Des groupes d'autodéfense du centre-nord du Nigeria ont tué des dizaines, voire des centaines, d'éleveurs de l'ethnie peule ces dernières semaines, les accusant de complicité avec les jihadistes actifs dans cette région, ont affirmé lundi plusieurs sources à l'AFP.

Au Nigeria, alors que la croissance démographique et le changement climatique ont réduit les terres agricoles et les voies de transhumance, les éleveurs itinérants - souvent peuls - et les agriculteurs sédentaires s'affrontent régulièrement depuis des années pour le contrôle des terres, causant parfois la mort de centaines de personnes, toutes origines ethniques confondues.

Les gangs criminels appelés "bandits" au Nigeria, ainsi que les groupes jihadistes actifs en Afrique de l'Ouest plus largement, ont souvent recruté des peuls (Fulani) dans leurs rangs, provoquant des attaques en représailles contre les peuls en général.

Selon des informations de l'AFP, ces dernières semaines, des milices d'autodéfense issues des ethnies Kambari et Bargawa, principalement des agriculteurs, ont pillé des campements d'éleveurs peuls dans le district d'Agwara, dans l'État du Niger, tuant des bergers, volant leur bétail et détruisant leurs habitations.

Ces raids dans l'État du Niger ont fait suite à une vague d'enlèvements attribués à des jihadistes du groupe Lakurawa, que les milices accusaient les éleveurs d'aider, ont expliqué ces sources.

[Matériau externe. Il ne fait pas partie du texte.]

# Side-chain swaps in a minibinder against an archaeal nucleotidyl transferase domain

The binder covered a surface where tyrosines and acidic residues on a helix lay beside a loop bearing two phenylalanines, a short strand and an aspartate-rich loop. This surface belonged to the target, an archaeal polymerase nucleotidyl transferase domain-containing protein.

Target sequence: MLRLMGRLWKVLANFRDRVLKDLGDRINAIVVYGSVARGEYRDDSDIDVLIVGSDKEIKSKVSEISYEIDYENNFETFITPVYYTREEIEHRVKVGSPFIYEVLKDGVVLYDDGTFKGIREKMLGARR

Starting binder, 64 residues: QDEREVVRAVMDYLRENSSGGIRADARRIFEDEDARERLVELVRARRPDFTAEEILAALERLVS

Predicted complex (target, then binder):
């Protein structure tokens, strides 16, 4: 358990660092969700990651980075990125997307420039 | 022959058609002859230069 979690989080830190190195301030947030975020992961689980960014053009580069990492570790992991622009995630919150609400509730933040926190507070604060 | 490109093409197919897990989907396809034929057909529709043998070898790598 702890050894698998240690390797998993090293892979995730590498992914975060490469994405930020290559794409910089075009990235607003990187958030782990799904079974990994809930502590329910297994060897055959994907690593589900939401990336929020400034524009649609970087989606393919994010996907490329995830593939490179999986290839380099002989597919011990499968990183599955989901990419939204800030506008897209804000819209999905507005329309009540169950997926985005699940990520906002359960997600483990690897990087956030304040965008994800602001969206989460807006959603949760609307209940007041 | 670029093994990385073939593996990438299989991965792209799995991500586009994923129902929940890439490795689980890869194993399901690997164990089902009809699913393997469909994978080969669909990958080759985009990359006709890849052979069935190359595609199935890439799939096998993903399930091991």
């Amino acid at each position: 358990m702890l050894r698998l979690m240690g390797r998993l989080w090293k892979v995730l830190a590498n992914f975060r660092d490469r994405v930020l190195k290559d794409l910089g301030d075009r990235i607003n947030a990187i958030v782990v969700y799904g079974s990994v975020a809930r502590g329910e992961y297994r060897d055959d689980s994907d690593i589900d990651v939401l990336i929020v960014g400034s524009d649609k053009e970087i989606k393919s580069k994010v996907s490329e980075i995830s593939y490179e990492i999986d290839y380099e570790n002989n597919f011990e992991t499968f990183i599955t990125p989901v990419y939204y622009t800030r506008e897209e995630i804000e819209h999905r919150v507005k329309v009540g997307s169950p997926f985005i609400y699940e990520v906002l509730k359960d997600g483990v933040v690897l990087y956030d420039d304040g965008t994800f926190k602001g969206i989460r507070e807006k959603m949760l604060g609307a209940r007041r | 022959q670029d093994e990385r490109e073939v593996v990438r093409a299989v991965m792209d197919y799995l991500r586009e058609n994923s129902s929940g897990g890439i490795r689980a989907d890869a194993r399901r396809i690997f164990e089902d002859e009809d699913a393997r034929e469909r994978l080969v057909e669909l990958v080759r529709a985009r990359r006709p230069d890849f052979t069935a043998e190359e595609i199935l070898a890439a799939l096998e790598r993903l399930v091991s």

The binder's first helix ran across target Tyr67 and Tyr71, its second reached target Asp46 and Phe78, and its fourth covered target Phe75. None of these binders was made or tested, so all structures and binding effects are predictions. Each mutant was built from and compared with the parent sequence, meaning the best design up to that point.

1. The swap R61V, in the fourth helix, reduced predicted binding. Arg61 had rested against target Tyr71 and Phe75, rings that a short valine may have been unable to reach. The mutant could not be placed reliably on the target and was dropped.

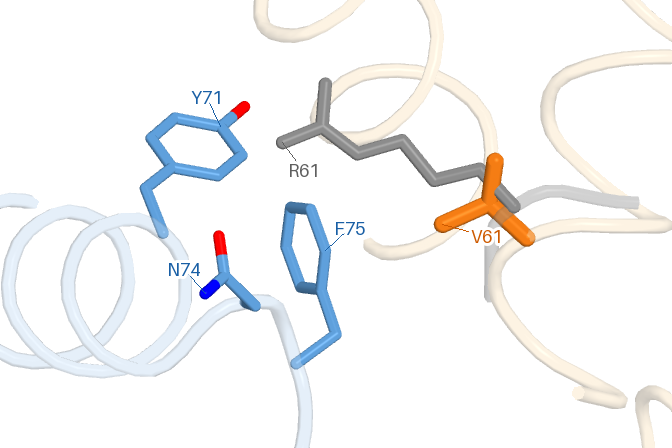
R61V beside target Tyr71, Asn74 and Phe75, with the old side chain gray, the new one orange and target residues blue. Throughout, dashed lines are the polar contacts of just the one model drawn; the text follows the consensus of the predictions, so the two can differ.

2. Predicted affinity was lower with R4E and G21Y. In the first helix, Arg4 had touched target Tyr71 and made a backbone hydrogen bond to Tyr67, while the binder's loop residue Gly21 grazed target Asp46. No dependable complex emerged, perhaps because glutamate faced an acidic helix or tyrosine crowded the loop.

"D'après les témoignages que nous recueillons auprès de la population locale, environ 700 éleveurs peuls auraient été tués lors de ces attaques", a déclaré à l'AFP une source anonyme de l'ONU qui suit la situation.

"Il est évident que ces meurtres visent à chasser les éleveurs peuls de la région", a ajouté cette source, s'inquiétant d'éventuelles représailles de la part des éleveurs, qui ont fui vers le district de Yauri, dans l'État voisin de Kebbi.

L'AFP n'a pas pu vérifier ces chiffres de manière indépendante.

La police n'a pas répondu à une demande de commentaires.

Un travailleur dans l'humanitaire a confirmé l'intensification des attaques de milices contre les campements peuls ces deux dernières semaines, "faisant irruption dans les communautés à moto, tirant et tailladant quiconque à vue".

"Les miliciens ont déclaré que les Peuls faisaient partie des Lakurawa qui terrorisent la population", a ajouté cette source humanitaire.

Dans des vidéos visionnées par l'AFP, on peut voir une victime dont le visage a été arraché par une explosion et une autre présentant une profonde blessure à la machette, toutes deux soignées à l'hôpital.

Mercredi dernier, des miliciens ont tué des habitants peuls dans la ville d'Agwara, a déclaré Farouk Ardo, le chef peul local.

Son récit a été confirmé par la source humanitaire.

M. Ardo a estimé le nombre de morts au cours des deux derniers mois à "environ 1.000".